■ **Problem description**:
Your answer must be the lines of the entries below, exactly as written, from the first line through the line containing "A surface that".

■ **Material provided**:
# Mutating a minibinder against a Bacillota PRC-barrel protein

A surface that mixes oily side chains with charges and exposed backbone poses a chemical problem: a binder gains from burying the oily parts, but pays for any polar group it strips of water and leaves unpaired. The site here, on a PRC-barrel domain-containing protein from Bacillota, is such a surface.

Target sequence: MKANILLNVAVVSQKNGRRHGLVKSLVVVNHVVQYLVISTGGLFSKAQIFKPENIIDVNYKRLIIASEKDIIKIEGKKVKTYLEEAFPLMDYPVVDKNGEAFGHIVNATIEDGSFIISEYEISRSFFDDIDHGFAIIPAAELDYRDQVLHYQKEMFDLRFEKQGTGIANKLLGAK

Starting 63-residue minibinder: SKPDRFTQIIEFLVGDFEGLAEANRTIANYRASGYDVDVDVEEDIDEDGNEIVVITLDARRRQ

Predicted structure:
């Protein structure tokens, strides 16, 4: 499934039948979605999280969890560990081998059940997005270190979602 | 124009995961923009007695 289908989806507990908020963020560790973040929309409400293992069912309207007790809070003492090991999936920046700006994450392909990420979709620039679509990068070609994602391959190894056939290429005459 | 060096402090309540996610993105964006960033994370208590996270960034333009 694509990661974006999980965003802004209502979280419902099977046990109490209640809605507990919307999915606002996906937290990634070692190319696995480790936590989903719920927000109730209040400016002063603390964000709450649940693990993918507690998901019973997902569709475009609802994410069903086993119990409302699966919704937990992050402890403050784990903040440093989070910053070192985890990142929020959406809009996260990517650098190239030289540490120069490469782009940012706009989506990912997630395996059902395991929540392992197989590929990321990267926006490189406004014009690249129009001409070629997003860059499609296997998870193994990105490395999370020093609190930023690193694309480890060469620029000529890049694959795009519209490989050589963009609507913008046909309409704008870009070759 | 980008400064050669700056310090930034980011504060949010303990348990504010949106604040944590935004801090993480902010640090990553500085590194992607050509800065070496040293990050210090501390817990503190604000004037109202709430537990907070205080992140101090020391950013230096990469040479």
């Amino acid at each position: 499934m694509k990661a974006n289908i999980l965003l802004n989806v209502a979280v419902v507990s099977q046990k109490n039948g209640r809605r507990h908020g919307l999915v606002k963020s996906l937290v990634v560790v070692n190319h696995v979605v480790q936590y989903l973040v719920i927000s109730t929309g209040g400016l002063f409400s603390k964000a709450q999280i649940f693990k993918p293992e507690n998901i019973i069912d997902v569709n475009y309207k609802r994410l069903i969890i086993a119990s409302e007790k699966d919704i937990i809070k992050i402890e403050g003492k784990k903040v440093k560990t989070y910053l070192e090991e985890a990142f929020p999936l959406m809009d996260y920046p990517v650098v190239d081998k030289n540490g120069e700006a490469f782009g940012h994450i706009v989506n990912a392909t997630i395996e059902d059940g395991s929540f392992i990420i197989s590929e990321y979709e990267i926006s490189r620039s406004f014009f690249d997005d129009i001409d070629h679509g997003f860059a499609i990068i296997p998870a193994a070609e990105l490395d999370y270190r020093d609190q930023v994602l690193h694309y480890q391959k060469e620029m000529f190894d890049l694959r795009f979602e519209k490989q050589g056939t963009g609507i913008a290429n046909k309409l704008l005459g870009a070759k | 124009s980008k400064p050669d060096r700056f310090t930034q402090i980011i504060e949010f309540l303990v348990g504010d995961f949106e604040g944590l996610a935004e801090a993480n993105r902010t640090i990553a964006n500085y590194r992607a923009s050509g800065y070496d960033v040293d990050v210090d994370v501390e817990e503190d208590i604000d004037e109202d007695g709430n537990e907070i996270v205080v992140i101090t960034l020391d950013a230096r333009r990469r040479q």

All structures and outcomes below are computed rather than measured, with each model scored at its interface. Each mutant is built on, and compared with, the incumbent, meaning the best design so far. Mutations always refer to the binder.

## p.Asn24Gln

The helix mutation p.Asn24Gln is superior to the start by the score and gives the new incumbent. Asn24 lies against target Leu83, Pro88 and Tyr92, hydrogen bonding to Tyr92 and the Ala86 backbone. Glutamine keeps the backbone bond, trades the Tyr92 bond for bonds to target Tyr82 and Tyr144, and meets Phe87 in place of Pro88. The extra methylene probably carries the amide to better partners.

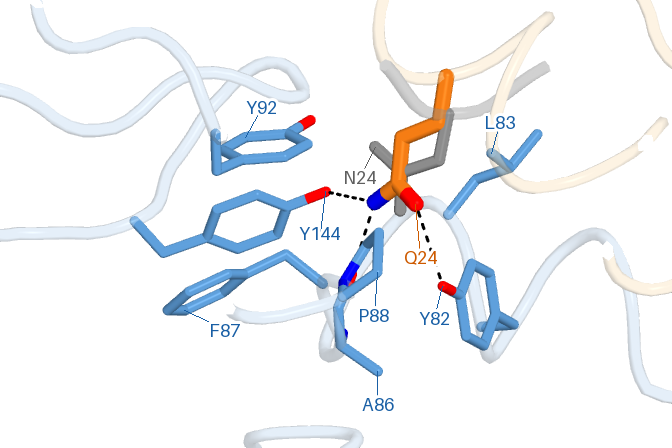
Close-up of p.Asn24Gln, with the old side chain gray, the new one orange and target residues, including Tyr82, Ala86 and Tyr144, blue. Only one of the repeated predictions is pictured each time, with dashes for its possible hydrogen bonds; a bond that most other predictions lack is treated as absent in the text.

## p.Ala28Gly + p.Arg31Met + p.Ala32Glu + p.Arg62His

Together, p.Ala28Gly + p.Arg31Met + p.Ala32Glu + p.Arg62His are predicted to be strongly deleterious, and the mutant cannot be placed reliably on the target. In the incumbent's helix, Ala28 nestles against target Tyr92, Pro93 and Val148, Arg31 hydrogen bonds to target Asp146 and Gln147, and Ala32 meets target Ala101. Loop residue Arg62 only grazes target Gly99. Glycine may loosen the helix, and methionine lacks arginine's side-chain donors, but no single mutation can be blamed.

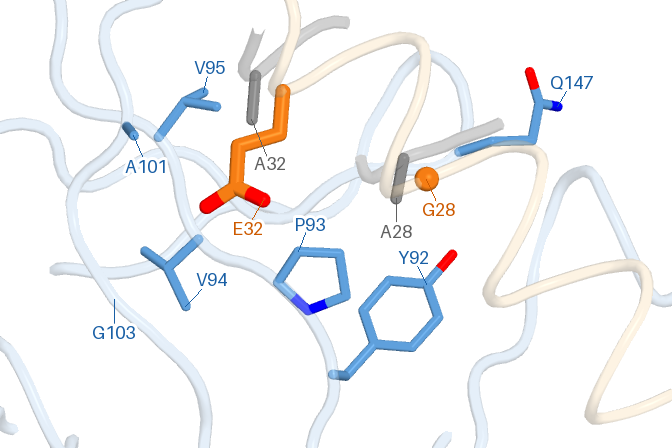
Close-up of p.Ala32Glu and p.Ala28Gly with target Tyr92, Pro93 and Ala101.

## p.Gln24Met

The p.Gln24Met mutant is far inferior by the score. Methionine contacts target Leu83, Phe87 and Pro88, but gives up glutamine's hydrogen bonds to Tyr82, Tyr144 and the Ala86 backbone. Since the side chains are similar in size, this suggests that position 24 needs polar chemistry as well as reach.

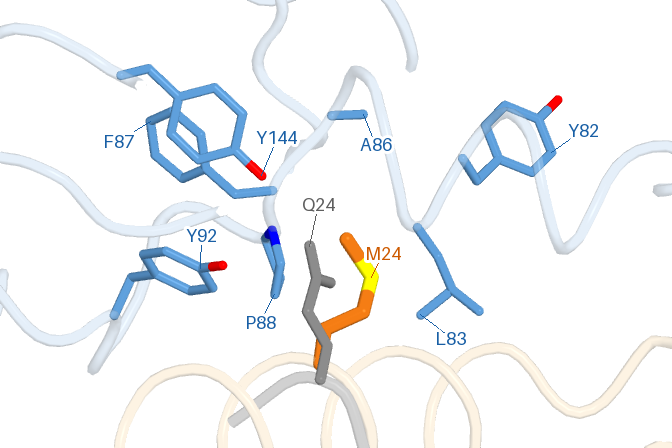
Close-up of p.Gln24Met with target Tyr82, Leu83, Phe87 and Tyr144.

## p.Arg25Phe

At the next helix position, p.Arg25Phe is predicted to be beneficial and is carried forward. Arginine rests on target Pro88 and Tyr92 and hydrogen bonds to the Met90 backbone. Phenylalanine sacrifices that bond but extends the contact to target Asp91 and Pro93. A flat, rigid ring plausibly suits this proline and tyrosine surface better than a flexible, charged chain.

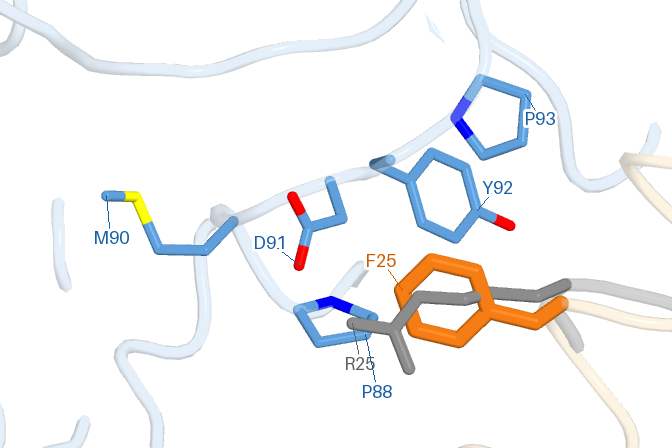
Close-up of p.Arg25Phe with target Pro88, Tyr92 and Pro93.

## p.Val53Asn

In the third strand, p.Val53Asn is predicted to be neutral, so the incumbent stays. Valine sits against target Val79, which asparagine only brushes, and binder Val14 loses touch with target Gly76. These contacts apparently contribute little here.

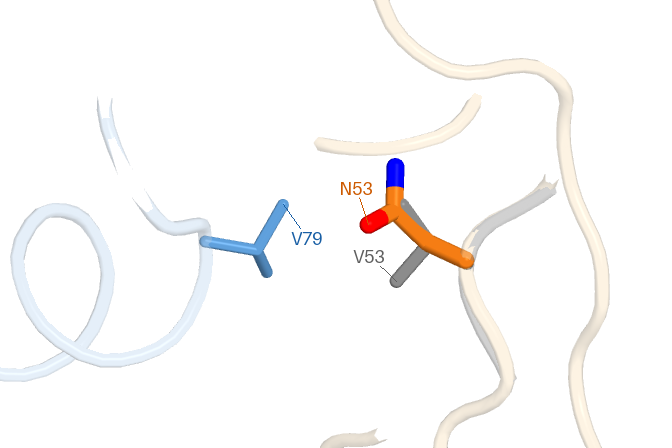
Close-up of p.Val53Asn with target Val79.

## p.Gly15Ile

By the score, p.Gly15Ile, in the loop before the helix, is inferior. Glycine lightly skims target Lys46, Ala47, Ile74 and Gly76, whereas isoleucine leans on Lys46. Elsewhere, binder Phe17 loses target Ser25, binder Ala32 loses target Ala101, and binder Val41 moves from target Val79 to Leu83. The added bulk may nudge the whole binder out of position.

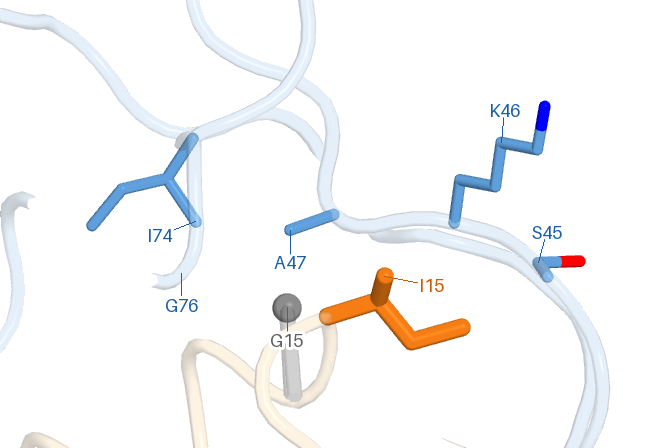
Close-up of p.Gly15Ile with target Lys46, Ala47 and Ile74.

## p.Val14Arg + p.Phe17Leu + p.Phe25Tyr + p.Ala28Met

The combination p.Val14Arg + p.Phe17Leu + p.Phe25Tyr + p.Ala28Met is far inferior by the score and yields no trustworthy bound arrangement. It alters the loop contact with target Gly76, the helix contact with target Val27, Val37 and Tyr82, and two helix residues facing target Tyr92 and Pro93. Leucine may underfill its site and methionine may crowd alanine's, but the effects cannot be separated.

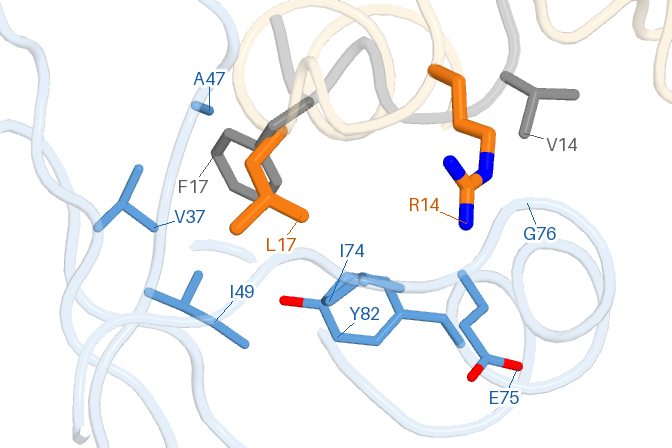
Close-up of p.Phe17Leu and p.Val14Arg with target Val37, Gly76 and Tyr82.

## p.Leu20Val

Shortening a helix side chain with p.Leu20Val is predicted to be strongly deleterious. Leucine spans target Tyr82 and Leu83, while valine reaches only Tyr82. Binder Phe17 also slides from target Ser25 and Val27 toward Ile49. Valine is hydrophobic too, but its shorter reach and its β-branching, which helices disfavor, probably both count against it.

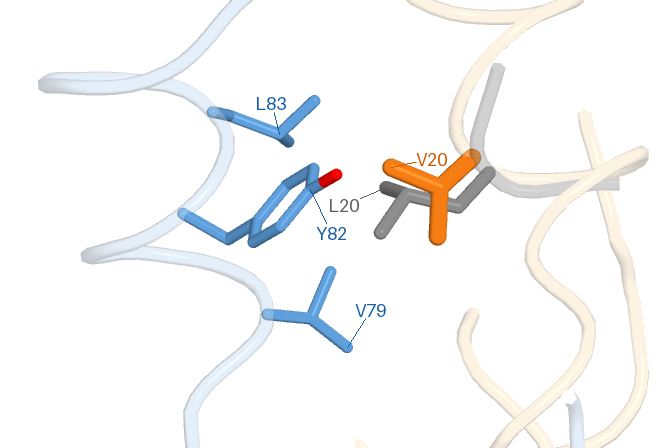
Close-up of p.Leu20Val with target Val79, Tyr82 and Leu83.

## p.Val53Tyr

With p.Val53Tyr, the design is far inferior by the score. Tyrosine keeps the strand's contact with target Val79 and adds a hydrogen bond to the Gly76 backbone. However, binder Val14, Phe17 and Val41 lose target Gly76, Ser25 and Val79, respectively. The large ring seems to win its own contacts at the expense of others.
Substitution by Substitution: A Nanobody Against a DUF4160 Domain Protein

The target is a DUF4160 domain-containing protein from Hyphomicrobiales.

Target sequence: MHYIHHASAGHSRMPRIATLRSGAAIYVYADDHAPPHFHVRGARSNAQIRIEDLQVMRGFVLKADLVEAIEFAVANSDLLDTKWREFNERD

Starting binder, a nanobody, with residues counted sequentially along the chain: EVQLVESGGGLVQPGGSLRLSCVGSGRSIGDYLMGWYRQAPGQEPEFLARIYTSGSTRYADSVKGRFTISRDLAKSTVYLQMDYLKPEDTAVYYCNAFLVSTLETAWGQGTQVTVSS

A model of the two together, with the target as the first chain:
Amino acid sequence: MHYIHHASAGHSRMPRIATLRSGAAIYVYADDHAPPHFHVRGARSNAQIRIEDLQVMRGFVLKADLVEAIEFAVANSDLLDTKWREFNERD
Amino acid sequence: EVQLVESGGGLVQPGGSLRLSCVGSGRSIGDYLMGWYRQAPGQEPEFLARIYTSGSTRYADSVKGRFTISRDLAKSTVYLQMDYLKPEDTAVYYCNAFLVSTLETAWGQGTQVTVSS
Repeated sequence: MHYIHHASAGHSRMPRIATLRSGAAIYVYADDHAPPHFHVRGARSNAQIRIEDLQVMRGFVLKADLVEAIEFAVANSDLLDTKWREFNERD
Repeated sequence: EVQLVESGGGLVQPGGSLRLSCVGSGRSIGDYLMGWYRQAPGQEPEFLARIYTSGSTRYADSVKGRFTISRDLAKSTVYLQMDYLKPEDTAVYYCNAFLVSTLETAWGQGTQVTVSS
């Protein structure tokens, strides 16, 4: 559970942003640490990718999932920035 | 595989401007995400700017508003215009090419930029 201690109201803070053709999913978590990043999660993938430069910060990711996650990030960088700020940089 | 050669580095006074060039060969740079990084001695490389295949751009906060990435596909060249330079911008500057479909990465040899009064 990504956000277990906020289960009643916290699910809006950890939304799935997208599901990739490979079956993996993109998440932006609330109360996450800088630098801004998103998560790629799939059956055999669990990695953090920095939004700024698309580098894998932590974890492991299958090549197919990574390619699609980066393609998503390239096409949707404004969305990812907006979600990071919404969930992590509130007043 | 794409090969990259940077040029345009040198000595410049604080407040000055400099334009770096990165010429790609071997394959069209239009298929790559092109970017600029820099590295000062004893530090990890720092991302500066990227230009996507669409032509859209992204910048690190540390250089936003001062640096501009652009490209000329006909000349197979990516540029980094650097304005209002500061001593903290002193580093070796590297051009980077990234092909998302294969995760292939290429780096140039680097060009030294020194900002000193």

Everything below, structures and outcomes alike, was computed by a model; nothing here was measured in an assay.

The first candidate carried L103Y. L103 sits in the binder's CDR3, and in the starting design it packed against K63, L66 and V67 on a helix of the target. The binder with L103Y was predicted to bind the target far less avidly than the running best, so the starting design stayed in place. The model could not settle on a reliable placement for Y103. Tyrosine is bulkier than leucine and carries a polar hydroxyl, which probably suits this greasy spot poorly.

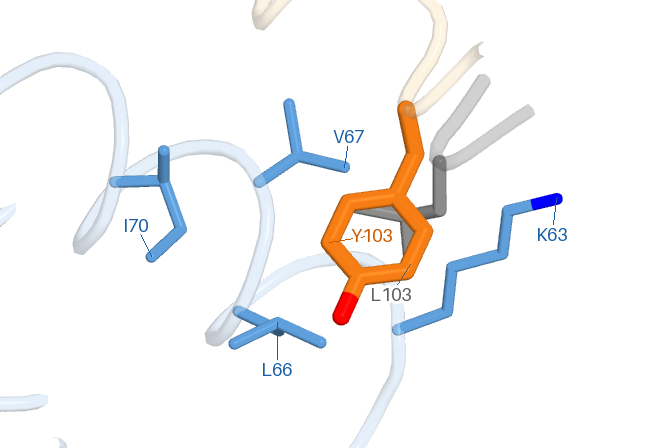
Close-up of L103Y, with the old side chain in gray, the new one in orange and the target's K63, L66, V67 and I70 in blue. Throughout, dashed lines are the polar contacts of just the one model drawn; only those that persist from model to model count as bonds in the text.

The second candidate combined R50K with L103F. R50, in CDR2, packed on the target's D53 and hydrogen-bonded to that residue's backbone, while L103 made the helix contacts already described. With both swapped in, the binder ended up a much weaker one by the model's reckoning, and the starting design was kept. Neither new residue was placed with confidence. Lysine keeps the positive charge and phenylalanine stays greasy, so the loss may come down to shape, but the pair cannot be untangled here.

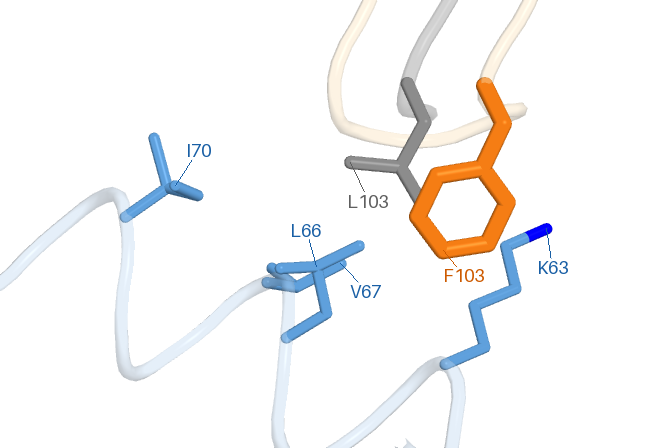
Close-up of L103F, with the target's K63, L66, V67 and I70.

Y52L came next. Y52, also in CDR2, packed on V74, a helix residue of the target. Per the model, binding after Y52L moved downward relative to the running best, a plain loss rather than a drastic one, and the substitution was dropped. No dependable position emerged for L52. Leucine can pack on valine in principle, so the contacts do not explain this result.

■ **Solution to this task**:
# Mutating a minibinder against a Bacillota PRC-barrel protein

A surface that mixes oily side chains with charges and exposed backbone poses a chemical problem: a binder gains from burying the oily parts, but pays for any polar group it strips of water and leaves unpaired. The site here, on a PRC-barrel domain-containing protein from Bacillota, is such a surface.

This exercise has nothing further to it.